Die Tradition der Dalit-Literatur geht weit zurück, auch wenn der Begriff erst 1958 offiziell eingeführt wurde. Entscheidende Anregungen erhielt Dhasal etwa von Baburo Bagul, der sich eines photographischen Realismus bediente, um auf die Zustände aufmerksam zu machen, in welchen die von Geburt an Entrechteten lebten. Neu an den Gedichten Dhasals war der offene Bruch mit Form- und Stilkonventionen. Er beleidigte den herrschenden literarischen Geschmack mit vulgärsprachlichen Elementen. Zwar schrieb er auf Marathi, der offiziellen Sprache seines Bundesstaates Maharashtra, aber er verwendete viele Worte und Ausdrücke, die nur die Dalits gebrauchen. In »Golpitha« etwa paßte er sich der Sprache des Rotlichtviertels an und schockierte damit den mittelständischen Leser.

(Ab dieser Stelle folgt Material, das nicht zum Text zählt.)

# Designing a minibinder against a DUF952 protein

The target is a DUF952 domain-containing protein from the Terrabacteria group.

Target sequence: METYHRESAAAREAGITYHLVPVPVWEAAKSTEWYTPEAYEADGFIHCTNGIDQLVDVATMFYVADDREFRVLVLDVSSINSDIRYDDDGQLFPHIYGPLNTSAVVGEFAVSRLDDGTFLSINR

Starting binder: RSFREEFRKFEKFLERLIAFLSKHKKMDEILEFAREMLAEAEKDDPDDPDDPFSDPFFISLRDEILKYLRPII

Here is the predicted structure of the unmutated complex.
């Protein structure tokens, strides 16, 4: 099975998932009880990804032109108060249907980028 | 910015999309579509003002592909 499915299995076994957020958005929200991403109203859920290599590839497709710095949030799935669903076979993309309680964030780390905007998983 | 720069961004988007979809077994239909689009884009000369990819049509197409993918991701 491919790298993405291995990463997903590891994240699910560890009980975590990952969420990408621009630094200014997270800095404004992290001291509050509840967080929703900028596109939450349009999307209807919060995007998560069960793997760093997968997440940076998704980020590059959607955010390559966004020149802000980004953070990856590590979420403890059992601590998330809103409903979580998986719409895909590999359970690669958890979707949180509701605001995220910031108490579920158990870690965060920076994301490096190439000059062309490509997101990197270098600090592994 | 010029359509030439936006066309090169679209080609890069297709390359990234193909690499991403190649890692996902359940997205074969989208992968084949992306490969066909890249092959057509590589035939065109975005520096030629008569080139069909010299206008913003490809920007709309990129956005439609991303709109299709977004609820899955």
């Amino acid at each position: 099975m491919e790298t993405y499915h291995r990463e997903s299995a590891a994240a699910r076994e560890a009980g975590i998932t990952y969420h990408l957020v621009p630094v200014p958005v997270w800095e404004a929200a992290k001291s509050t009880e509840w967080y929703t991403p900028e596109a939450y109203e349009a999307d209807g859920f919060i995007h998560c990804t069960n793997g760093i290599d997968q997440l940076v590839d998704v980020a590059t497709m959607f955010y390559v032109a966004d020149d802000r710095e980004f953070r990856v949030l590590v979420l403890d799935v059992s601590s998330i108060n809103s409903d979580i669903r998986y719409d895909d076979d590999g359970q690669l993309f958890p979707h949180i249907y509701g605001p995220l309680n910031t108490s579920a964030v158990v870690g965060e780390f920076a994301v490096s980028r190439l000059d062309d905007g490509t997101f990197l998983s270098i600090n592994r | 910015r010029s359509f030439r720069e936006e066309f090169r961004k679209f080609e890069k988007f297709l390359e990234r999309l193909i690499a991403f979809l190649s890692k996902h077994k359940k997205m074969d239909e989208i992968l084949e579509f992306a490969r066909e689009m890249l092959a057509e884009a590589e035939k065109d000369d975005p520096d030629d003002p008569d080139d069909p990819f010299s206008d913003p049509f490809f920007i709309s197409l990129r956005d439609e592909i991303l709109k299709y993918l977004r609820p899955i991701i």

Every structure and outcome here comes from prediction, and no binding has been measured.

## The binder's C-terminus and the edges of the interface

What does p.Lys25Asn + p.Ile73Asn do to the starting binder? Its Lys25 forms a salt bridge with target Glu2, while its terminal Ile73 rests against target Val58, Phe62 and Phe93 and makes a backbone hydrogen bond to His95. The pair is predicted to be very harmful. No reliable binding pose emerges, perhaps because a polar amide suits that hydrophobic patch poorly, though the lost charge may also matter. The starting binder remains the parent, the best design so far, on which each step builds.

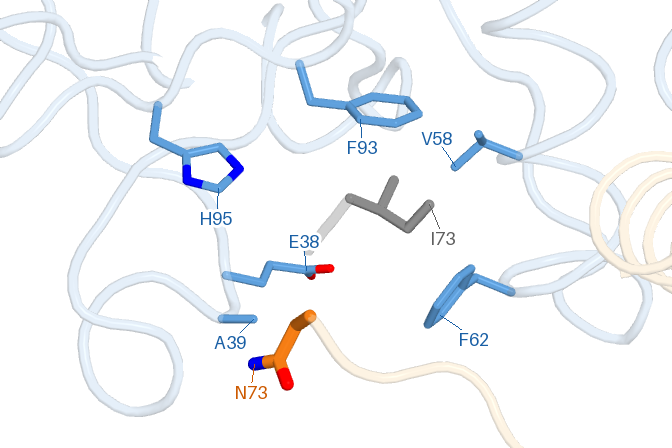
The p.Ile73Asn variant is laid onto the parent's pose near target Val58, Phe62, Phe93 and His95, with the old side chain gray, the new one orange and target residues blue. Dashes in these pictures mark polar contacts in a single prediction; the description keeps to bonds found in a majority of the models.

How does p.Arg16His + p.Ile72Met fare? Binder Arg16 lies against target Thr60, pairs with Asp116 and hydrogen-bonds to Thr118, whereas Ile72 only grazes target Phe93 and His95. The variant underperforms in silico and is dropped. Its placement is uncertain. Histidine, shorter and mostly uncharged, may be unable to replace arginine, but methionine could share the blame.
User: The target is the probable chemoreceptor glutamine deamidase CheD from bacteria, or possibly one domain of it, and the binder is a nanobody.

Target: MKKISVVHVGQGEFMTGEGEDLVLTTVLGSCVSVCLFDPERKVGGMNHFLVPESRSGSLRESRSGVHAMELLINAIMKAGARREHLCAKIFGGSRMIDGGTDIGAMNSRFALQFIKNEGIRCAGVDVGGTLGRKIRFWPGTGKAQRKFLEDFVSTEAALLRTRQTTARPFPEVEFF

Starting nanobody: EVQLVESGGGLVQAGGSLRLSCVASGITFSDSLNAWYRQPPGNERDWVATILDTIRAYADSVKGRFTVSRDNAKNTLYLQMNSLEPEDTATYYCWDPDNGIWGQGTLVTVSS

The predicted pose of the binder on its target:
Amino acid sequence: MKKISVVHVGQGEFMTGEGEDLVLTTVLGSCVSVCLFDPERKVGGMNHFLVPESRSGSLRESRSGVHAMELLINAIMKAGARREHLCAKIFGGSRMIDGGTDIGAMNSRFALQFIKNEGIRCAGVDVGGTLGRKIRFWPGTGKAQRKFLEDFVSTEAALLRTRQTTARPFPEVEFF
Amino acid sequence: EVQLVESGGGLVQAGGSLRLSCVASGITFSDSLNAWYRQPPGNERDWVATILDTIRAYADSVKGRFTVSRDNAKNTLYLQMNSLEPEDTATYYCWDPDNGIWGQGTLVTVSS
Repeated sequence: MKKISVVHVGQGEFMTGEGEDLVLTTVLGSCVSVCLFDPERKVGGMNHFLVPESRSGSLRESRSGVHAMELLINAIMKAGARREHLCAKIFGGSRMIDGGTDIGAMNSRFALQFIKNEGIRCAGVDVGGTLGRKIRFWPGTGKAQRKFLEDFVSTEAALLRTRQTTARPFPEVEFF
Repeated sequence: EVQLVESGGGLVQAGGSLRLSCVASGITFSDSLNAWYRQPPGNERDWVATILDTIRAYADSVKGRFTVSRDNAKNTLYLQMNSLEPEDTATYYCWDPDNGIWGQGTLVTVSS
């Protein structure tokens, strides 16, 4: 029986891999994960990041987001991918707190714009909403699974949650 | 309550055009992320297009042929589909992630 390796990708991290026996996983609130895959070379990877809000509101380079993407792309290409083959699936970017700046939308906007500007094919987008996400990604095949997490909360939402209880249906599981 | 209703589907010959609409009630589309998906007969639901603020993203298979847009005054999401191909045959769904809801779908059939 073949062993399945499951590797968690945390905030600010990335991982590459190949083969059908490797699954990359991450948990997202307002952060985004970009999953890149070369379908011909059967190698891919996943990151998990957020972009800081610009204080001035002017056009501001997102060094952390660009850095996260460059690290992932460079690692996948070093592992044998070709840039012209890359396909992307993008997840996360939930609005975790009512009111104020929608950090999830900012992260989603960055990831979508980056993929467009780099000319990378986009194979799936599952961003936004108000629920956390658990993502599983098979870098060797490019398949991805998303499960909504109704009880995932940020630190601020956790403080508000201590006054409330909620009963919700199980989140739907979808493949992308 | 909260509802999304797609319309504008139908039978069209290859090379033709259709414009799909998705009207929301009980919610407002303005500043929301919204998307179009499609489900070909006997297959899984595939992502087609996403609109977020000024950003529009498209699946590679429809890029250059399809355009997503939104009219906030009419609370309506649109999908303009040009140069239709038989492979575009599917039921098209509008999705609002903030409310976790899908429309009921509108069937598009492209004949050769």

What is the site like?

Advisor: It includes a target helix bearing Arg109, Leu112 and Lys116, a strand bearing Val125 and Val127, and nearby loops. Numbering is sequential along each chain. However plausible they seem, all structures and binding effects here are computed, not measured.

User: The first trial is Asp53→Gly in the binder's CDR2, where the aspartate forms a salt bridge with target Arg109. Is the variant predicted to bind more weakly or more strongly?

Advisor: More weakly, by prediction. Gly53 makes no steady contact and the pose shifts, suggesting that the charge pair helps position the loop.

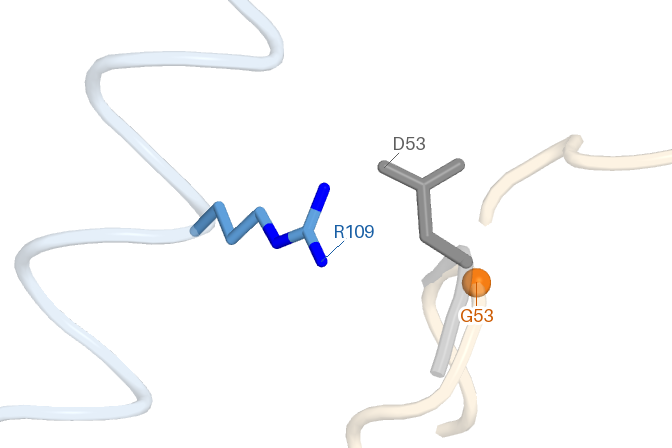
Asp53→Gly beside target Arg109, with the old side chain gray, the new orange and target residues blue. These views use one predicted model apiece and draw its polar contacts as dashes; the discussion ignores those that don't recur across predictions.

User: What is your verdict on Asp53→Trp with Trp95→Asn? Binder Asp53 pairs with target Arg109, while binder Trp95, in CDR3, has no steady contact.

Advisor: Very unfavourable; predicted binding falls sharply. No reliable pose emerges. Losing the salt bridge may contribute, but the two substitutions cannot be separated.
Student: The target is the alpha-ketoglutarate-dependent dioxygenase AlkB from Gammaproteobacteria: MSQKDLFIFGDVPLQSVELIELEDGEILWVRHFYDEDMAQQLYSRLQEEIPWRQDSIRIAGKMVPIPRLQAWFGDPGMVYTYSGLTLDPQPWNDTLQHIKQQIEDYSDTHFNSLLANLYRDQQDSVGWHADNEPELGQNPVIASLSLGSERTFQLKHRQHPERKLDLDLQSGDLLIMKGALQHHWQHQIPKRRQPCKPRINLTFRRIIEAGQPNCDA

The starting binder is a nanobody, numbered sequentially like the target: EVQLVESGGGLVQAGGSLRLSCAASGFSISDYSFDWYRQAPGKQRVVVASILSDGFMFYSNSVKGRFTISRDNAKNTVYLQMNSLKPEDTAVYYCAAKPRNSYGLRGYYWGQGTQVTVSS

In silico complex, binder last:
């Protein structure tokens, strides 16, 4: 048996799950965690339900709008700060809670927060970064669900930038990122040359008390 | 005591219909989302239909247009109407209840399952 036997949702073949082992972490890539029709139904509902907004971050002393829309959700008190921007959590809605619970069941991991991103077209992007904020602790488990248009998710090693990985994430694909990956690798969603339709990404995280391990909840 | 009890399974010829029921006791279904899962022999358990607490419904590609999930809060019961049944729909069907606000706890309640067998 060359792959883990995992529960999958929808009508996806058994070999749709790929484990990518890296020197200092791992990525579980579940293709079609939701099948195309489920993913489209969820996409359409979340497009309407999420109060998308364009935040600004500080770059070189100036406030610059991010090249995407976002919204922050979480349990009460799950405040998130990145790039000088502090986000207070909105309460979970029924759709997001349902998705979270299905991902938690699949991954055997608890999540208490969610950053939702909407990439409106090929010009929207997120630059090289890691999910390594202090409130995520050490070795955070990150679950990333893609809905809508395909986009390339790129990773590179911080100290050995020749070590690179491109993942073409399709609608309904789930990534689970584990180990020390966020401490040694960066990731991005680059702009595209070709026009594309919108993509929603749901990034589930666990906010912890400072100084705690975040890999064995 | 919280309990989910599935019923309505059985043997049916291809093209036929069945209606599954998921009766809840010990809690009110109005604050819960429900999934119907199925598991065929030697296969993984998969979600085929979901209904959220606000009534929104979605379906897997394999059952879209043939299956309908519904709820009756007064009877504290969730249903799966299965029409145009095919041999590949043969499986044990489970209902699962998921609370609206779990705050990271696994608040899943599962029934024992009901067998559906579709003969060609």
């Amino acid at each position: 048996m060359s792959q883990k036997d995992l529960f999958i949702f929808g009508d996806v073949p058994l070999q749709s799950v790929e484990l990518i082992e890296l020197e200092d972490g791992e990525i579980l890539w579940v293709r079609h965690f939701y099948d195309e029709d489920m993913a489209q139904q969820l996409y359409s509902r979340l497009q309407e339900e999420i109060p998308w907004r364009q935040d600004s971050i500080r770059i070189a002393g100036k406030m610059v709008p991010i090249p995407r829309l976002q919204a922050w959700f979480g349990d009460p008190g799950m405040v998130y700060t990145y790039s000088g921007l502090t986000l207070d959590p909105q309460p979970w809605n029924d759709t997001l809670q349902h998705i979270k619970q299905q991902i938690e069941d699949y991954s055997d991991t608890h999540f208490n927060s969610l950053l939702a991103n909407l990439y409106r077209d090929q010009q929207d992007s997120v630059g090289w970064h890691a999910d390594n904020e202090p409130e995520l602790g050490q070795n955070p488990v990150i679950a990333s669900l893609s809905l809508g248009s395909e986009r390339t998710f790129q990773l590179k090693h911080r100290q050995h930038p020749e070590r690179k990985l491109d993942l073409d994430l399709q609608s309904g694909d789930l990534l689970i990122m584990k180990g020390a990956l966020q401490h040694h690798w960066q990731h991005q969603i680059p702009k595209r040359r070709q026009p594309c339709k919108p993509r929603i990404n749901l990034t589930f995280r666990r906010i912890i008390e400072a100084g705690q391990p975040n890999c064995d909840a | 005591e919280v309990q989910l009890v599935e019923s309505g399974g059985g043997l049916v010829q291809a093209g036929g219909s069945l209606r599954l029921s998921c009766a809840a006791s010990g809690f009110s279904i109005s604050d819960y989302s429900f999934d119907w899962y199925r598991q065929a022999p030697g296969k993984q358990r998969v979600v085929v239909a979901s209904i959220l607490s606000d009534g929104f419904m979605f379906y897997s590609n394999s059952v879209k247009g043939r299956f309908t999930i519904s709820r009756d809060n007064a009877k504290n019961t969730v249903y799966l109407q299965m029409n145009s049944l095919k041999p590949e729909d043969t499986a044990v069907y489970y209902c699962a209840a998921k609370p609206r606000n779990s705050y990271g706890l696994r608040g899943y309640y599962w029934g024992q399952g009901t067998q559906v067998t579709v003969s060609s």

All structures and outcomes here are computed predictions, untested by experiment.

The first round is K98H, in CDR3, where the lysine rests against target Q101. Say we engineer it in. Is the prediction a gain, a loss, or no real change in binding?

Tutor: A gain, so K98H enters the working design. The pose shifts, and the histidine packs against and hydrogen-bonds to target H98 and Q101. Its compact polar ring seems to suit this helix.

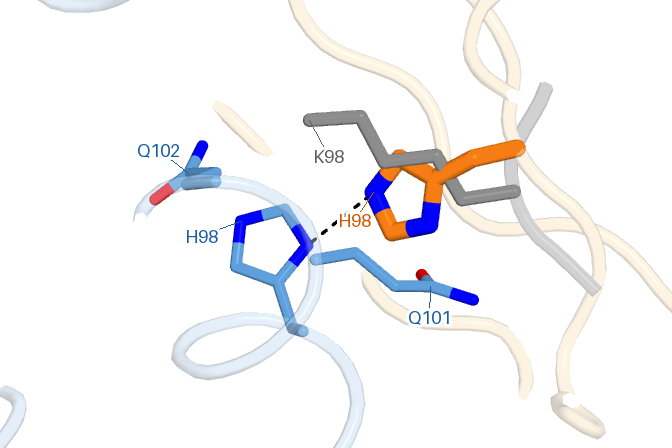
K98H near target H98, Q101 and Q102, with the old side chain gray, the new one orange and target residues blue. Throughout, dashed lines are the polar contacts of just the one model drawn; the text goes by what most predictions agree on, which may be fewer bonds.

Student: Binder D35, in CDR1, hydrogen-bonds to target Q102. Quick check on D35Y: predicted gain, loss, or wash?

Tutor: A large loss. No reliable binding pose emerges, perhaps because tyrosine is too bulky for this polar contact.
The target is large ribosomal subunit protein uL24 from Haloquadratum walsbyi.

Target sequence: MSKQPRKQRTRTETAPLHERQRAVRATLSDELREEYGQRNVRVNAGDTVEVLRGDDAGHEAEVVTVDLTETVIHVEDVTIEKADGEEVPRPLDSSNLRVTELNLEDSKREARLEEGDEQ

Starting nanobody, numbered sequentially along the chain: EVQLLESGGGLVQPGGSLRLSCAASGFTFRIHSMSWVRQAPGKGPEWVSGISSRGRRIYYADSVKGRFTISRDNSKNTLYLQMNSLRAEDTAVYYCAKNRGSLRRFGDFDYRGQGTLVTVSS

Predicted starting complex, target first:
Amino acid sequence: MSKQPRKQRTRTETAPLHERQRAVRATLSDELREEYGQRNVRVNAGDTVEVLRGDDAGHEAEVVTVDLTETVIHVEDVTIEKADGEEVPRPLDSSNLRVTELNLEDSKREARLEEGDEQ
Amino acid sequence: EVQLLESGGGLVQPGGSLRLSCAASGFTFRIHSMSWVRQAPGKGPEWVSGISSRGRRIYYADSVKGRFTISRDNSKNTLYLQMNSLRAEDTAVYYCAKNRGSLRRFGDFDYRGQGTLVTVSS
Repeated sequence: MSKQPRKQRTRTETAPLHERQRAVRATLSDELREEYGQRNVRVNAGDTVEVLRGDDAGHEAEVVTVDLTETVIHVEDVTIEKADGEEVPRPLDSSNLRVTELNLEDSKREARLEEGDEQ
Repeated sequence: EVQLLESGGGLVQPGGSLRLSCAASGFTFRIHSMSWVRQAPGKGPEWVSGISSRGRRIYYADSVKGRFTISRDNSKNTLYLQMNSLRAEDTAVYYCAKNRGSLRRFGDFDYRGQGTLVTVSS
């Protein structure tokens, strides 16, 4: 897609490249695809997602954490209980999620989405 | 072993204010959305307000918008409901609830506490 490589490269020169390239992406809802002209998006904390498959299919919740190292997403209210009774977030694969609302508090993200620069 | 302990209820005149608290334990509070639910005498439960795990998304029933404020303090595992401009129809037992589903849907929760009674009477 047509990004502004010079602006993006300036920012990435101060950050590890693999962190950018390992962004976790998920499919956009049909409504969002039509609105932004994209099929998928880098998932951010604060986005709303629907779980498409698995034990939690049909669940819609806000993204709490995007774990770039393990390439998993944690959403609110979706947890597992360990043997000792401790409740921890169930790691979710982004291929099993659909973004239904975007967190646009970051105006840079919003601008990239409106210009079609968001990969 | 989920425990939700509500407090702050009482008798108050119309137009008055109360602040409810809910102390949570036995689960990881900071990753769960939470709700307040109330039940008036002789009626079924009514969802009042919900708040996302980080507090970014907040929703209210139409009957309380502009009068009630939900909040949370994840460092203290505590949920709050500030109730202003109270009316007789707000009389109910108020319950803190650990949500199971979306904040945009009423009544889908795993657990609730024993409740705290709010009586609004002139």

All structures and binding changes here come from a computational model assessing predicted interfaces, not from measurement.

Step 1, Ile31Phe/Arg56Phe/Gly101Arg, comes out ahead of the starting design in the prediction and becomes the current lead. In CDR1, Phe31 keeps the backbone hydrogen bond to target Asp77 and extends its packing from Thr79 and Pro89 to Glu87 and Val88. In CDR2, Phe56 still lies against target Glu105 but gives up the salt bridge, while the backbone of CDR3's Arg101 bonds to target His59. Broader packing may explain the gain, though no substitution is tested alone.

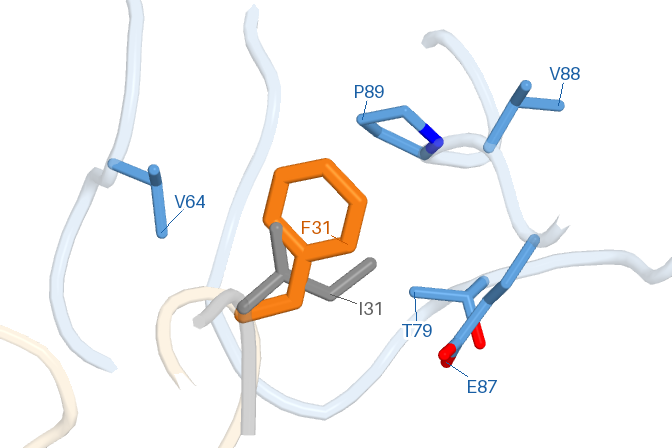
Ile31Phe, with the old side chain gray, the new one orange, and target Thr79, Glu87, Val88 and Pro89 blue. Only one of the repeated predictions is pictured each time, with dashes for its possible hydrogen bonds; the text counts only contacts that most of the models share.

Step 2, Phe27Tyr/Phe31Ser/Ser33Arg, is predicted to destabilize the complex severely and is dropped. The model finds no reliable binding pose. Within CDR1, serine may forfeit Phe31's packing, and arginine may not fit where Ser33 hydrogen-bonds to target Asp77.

So unterschiedlich die politischen und künstlerischen Verdienste Dhasals vom Establishment gewertet werden, so eng gehören sie für den Dichter zusammen. Um das Ziel der sozialen Kämpfe, die Beseitigung der Unzufriedenheit, zu erreichen, sagte er 1982 in einem Interview, sei Dichtung notwendig, denn sie sei ein lebendiger und machtvoller Ausdruck dieser Unzufriedenheit. »Dichten ist Politik«, formulierte er später. Nach dieser Programmatik lebt Dhasal auch als Privatmensch. So äußerte er im Gespräch mit dem Fotografen Henning Stegmüller: »Ich genieße es, mich selbst zu entdecken. Ich bin ein glücklicher Mensch, wenn ich ein Gedicht schreibe, und ich bin glücklich, wenn ich eine Demonstration von Prostituierten anführe, die für ihre Rechte kämpfen.«

In jüngster Zeit verfasste Dhasal Kolumnen für die große marathisprachige Zeitung »Daily Saamana« und arbeitete als Herausgeber von »Weekly Satyata«. Daneben veröffentlichte er die beiden Gedichtbände »Mee Marle Suryachya Rathaache Saat Ghode« (Ü: Ich habe die sieben Pferde des Sonnenkönigs getötet) und »Tuze Boat Dharoon me Chalallo Aahe« (Ü: Das Kind folgt dem Vater, seinen Finger haltend). Für sein schriftstellerisches Werk wurde er mit zahlreichen Preisen geehrt, darunter der Soviet Land Nehru Award (1974), der Maharashtra State Award (1973, 1974, 1982, 1983) und der Staatspreis in der Kategorie Literatur Padmashri (1999). 2004 wurde ihm von der Sahitya Adademi der Golden Life Time Achievement Award verliehen.